The idea for an international GIS user group for Conservation was first suggested by Charles Convis in 1991. Supported by grants from the Esri Conservation Program and hosted by the University of California James Reserve, this group met annually under evolving names, including the "Conservation GIS Alliance". It incorporated as the Society for Conservation GIS in 1997 and received initial endowments from Robert Arenz (Money-Arenz Foundation) and Jack Dangermond (Esri). Over the next 5 years, SCGIS grew to around 300 US members drawn from many of America's premier conservation organizations, united around a common concept of how technology can best be used to help non-profit conservationists worldwide. SCGIS adopts a broad view of conservation, the members and programs include native and First Nations peoples, environmental justice programs and sustainable development. The Gordon and Betty Moore Foundation awarded a "Science Special Projects" grant via The Nature Conservancy in 2004 which funded 6 new international SCGIS chapters and new national workshops and training programs in conservation technology. By 2007, SCGIS Kenya had grown to 100 members, SCGIS Madagascar had over 300 members and new chapters had started in Philippines, Slovenia, Brazil, South Africa, Siberia, DR Congo, Mexico & Russia. The book Conservation Geography (ISBN 1-58948-024-4) describes many SCGIS international member and chapter projects.

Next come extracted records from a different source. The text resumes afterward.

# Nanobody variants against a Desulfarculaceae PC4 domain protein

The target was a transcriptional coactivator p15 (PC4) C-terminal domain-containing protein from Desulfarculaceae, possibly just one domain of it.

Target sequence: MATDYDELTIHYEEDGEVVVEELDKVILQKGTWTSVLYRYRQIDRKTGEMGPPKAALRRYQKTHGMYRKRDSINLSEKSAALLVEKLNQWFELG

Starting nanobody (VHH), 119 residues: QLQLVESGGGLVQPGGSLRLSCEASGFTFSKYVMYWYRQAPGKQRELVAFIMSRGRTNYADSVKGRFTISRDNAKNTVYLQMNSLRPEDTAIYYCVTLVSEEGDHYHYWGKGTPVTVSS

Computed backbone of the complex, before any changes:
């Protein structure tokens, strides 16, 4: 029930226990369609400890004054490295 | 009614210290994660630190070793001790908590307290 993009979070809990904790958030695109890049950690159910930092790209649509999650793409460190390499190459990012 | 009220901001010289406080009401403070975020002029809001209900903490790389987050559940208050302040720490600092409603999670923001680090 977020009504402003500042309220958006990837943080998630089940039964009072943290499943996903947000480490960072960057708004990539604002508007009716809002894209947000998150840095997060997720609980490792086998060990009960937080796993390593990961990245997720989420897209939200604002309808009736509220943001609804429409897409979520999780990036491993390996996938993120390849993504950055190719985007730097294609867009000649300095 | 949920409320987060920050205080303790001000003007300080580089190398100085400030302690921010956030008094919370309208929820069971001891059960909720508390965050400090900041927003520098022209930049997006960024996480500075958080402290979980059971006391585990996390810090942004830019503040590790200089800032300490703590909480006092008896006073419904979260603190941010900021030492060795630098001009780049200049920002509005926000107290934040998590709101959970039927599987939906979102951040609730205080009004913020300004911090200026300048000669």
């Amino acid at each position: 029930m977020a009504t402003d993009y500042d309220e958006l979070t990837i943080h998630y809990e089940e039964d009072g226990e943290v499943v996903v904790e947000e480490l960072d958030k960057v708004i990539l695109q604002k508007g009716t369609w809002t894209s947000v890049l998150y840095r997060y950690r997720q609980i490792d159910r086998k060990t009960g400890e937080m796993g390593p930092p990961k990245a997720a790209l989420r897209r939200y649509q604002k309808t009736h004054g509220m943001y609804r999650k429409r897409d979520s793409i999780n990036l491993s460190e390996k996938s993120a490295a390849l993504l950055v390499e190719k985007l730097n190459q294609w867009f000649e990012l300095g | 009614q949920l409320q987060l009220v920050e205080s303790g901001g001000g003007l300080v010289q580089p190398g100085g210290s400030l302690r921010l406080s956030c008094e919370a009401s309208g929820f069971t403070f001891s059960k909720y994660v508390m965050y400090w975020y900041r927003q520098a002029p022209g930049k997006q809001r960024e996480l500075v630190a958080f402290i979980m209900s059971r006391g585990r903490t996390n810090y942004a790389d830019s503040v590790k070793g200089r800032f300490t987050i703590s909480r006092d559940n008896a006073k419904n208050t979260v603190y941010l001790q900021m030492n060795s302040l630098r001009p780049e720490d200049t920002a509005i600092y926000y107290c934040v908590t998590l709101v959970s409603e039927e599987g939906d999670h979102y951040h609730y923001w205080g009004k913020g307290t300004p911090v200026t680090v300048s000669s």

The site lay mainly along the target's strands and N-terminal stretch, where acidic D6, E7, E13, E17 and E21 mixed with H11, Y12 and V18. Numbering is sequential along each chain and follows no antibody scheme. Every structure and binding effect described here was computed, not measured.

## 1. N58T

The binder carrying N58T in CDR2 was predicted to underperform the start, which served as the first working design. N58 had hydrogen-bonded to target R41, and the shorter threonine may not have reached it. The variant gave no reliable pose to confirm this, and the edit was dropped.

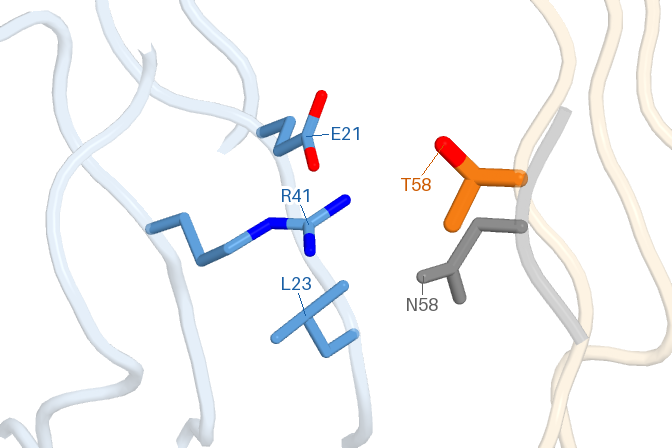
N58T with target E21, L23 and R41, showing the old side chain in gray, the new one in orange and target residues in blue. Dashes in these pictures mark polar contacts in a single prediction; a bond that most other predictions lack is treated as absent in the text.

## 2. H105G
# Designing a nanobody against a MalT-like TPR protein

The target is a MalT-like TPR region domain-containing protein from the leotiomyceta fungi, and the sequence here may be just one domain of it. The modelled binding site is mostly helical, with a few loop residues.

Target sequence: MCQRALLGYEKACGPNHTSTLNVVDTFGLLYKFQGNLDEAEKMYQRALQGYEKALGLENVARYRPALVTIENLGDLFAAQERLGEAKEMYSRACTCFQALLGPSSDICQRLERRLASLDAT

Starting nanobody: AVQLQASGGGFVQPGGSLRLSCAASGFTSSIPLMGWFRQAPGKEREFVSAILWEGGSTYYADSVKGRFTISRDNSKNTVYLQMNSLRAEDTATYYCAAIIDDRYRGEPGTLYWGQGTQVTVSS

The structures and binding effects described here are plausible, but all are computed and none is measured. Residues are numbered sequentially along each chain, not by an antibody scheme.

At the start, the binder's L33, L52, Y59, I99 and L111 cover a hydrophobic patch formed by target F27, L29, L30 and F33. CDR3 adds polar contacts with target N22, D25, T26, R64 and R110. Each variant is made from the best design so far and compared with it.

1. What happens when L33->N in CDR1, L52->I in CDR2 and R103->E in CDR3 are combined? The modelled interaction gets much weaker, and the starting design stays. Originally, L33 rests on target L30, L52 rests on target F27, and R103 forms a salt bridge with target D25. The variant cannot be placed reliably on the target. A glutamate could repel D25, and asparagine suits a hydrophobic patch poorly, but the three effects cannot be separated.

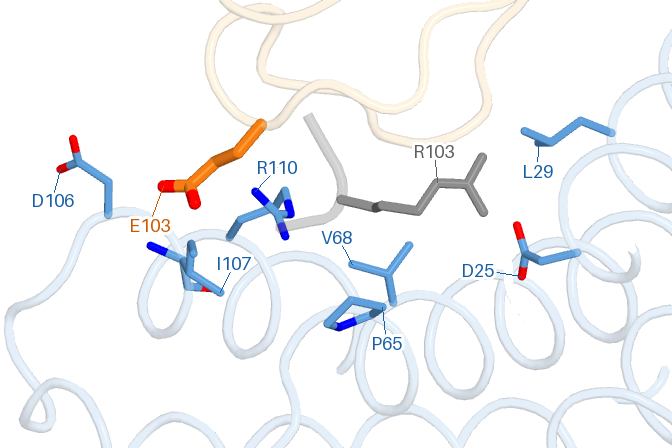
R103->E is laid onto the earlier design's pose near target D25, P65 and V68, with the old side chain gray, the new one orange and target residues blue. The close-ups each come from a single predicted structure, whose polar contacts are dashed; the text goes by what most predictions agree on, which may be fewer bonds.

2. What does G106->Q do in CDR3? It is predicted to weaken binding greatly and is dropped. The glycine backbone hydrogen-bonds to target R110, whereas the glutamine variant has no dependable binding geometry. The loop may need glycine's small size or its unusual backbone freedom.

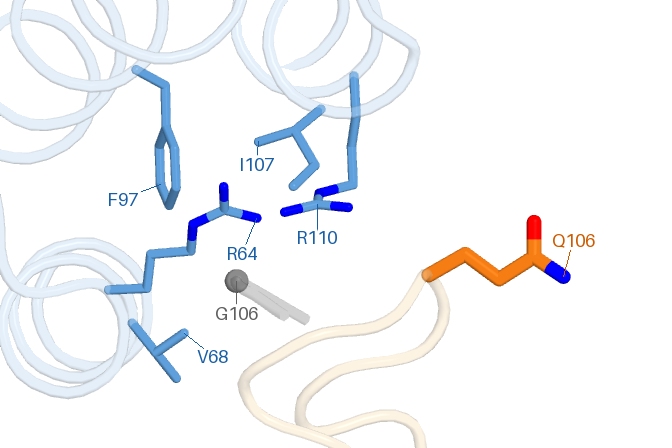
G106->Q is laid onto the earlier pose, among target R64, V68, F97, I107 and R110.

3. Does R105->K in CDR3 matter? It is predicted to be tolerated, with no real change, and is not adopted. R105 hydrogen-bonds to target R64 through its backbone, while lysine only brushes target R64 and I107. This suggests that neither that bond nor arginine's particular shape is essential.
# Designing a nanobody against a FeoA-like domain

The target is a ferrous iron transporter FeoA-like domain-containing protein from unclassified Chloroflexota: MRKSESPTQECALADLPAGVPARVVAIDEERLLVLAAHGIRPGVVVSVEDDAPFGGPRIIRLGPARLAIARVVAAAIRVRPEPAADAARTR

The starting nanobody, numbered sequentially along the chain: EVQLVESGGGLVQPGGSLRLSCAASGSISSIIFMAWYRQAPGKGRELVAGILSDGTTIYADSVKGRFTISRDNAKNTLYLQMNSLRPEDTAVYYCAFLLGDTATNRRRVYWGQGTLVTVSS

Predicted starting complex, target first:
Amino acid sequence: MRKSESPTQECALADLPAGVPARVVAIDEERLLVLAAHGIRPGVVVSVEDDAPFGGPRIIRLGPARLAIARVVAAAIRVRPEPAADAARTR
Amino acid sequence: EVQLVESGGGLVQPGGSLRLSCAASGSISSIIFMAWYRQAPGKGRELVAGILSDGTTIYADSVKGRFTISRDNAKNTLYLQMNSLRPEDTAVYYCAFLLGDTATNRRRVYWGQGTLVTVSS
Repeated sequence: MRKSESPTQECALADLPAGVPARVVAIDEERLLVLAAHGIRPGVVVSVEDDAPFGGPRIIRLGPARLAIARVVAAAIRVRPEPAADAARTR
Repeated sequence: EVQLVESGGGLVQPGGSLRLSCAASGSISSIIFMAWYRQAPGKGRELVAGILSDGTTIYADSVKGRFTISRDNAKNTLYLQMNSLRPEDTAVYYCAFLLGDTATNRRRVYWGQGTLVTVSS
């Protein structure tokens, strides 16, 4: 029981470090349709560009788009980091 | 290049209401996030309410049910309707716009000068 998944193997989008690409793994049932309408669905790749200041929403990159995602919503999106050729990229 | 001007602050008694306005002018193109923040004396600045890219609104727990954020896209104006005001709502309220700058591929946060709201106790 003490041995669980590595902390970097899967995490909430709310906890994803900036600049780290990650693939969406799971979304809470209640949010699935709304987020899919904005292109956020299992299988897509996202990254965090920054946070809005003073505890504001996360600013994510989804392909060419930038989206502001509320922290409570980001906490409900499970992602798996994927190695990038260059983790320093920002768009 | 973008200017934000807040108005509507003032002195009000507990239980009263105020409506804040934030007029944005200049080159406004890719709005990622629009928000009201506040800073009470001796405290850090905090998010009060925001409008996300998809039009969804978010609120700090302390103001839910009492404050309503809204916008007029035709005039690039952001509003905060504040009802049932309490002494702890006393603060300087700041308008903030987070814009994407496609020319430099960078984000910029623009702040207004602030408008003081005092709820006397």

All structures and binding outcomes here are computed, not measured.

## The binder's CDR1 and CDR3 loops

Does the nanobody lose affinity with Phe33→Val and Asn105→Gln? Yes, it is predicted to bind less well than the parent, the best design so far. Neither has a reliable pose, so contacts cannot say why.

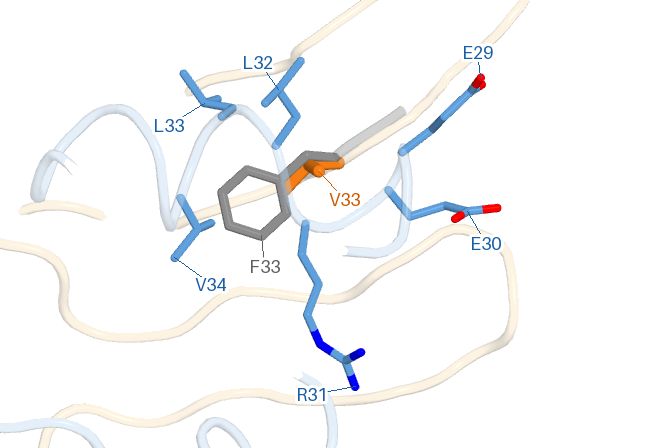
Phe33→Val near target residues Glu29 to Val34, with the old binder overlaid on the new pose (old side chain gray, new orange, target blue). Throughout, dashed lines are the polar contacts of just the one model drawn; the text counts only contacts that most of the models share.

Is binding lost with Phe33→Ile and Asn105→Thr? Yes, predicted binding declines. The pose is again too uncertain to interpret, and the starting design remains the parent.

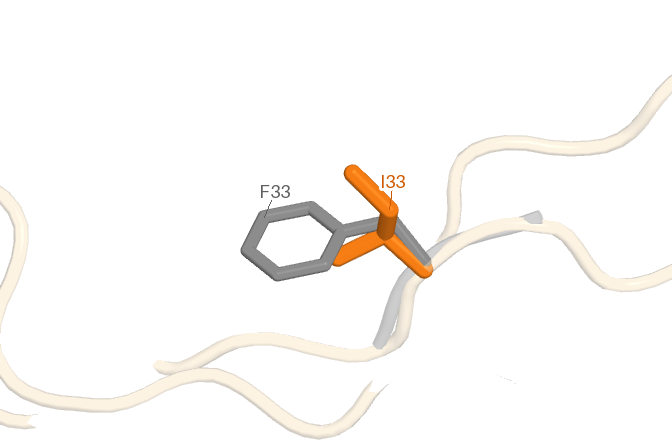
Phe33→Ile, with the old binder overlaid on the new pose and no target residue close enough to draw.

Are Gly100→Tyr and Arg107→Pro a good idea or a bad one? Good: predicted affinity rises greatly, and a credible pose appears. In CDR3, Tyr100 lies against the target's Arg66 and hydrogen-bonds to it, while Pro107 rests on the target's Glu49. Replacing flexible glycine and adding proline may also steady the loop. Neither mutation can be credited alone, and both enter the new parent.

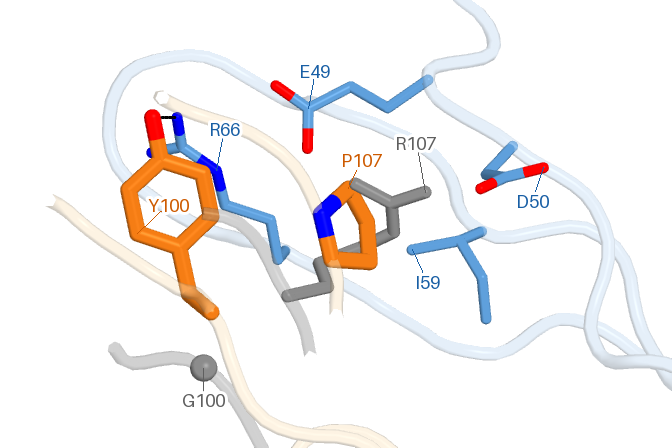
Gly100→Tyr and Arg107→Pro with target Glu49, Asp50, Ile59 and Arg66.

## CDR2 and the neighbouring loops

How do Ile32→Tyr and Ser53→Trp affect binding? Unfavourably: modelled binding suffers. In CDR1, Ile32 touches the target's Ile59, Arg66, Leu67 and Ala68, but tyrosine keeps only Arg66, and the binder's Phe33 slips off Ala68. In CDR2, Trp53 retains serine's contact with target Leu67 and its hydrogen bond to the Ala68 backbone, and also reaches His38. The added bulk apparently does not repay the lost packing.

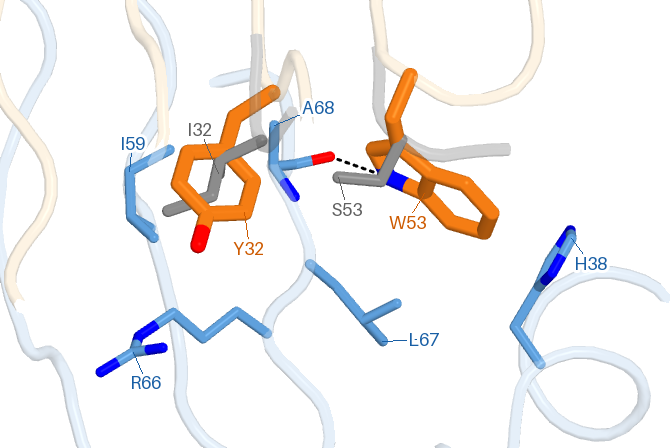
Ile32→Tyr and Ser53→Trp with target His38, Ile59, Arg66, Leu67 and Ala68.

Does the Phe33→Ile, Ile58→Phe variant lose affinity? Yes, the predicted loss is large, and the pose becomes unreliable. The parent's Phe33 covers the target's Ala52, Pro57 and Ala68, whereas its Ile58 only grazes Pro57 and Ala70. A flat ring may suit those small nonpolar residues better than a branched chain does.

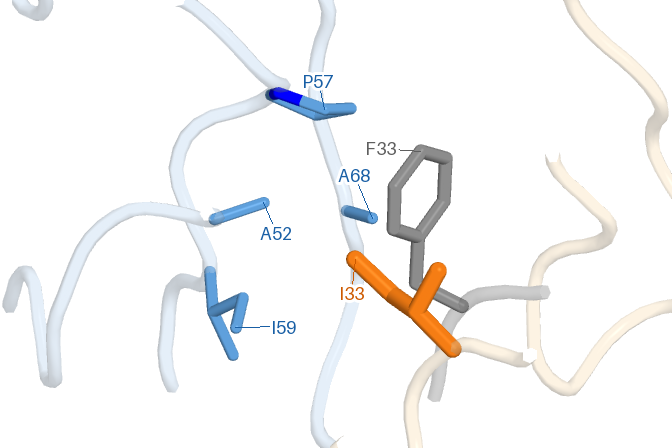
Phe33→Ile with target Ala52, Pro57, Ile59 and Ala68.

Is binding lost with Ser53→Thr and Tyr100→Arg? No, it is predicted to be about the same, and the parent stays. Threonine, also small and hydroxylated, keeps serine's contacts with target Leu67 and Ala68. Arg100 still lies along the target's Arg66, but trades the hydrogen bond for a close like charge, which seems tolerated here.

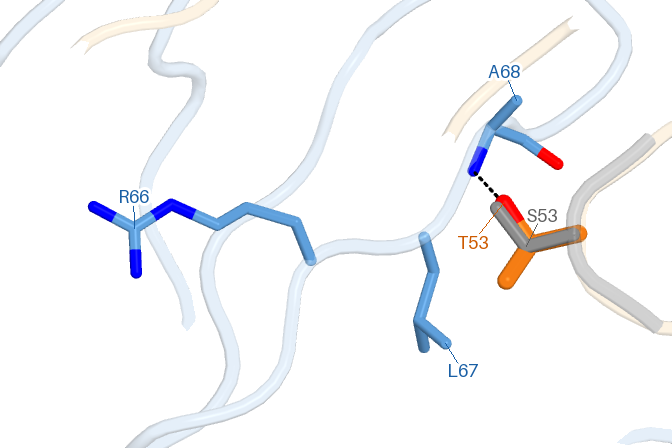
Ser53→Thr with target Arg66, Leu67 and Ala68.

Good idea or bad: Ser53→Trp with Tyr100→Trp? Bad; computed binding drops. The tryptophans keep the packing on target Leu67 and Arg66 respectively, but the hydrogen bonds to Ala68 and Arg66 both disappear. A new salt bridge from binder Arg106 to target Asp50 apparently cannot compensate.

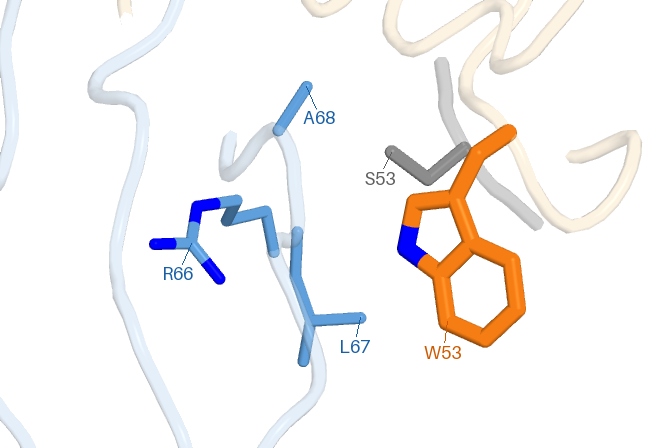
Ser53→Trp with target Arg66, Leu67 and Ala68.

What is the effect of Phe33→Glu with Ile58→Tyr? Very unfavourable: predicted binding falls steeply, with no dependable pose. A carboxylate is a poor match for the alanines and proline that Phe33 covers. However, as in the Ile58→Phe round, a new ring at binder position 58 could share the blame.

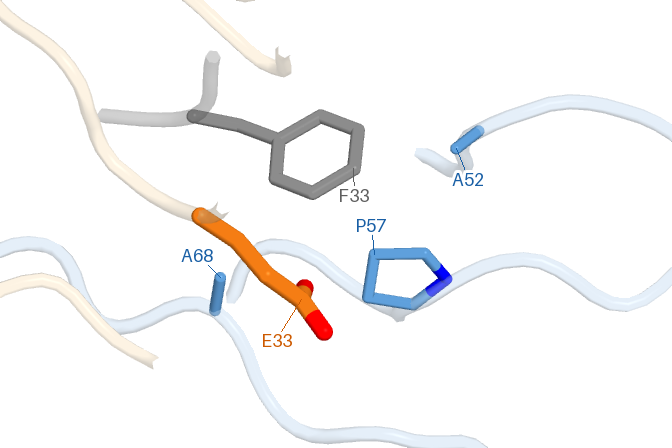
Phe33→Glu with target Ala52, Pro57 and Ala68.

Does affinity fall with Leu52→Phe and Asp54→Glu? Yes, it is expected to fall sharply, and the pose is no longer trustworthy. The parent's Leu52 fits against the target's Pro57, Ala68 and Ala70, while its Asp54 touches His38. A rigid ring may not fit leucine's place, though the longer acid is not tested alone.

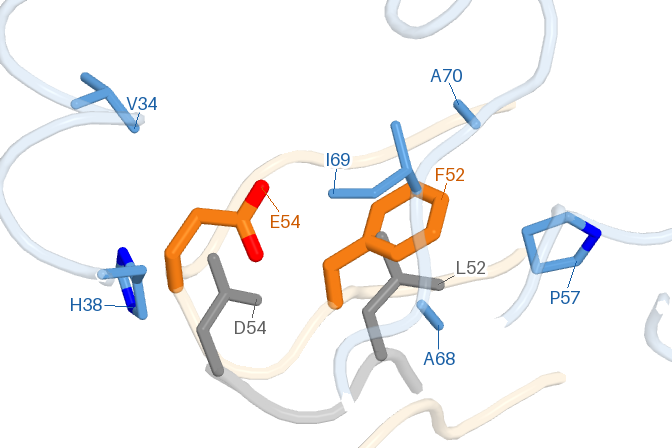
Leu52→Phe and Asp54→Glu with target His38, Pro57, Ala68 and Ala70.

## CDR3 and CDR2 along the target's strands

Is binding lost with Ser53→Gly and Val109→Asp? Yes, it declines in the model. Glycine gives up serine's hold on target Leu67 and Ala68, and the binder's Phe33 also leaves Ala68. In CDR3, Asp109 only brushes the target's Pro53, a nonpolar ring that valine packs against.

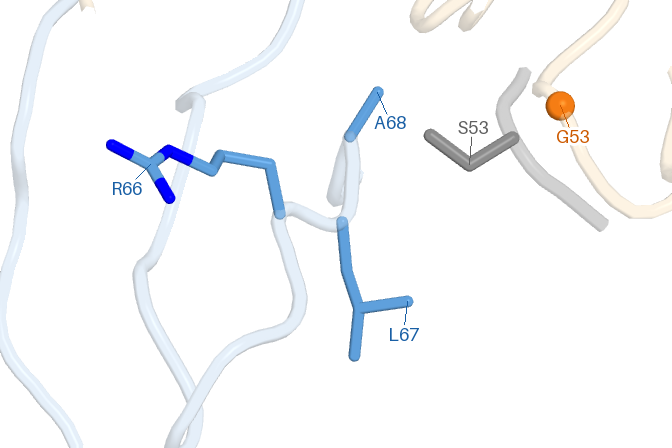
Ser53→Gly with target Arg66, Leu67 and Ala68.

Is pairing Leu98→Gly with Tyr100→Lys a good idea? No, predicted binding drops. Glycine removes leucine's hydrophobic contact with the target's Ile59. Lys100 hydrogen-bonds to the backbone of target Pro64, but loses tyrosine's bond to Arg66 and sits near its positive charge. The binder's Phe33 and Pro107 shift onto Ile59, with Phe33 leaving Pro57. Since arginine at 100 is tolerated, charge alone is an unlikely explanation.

The SCGIS Mission is to assist conservationists worldwide in using GIS and spatial technologies through nonprofit conferences, programs, scholarships, and training. This helps to provide a level playing field so that conservation and local self-determination voices can be heard in development and resources decisions often conducted behind walls of expensive technologies and inaccessible data. Providing high-tech support, training and tools in an "appropriate technology" manner so that these tools are usable and beneficial for local activists, local programs and local communities is a core value of SCGIS. In 2018, SCGIS was given the John Muir Association Nonprofit Conservation Award for "leadership in the advancement of environmental protection or conservation".

Cover of 1999 issue of SCGIS newsletter

The multidisciplinary nature of cultural and natural resource conservation efforts benefits greatly from computer-based tools that manage information. In addition to data management, computer-based tools greatly enhance the communication of conservation ideas to policymakers and the public. One of the most effective computer-based tools is a Geographic Information System (GIS). GIS consists of software, hardware, geographic data, and scientific methods that can efficiently store and analyse various types of spatial data and display these data as maps, charts, videos, images, or other graphic types.

Supported by an all volunteer staff, a volunteer Board of Directors and Advisory Council, SCGIS hosts an annual conference that features discussion panels on the integration of GIS and conservation science, user group meetings, hands-on training sessions, and workshops. This Annual Conference, led by an all-volunteer Conference Committee , is recognized as a one-of-a-kind event that attracts GIS conservationists from all over the world. Technical seminar programs that are offered before and after the conference are especially popular; members who participate in the training and conference often report that their involvement has changed their lives. Published & filmed proceedings and Interviews have been created for member access since 2016 by the Scgis Camera Team . The Scgis Communications & Website committees support the official website with member-exclusive content including hundreds of technical workshops, conference proceedings & webinars. The SCGIS Global Committee oversees dozens of international chapters (as of 2019), an annual competitive Scholarship Program, and a growing global network of certified Conservation GIS Trainers.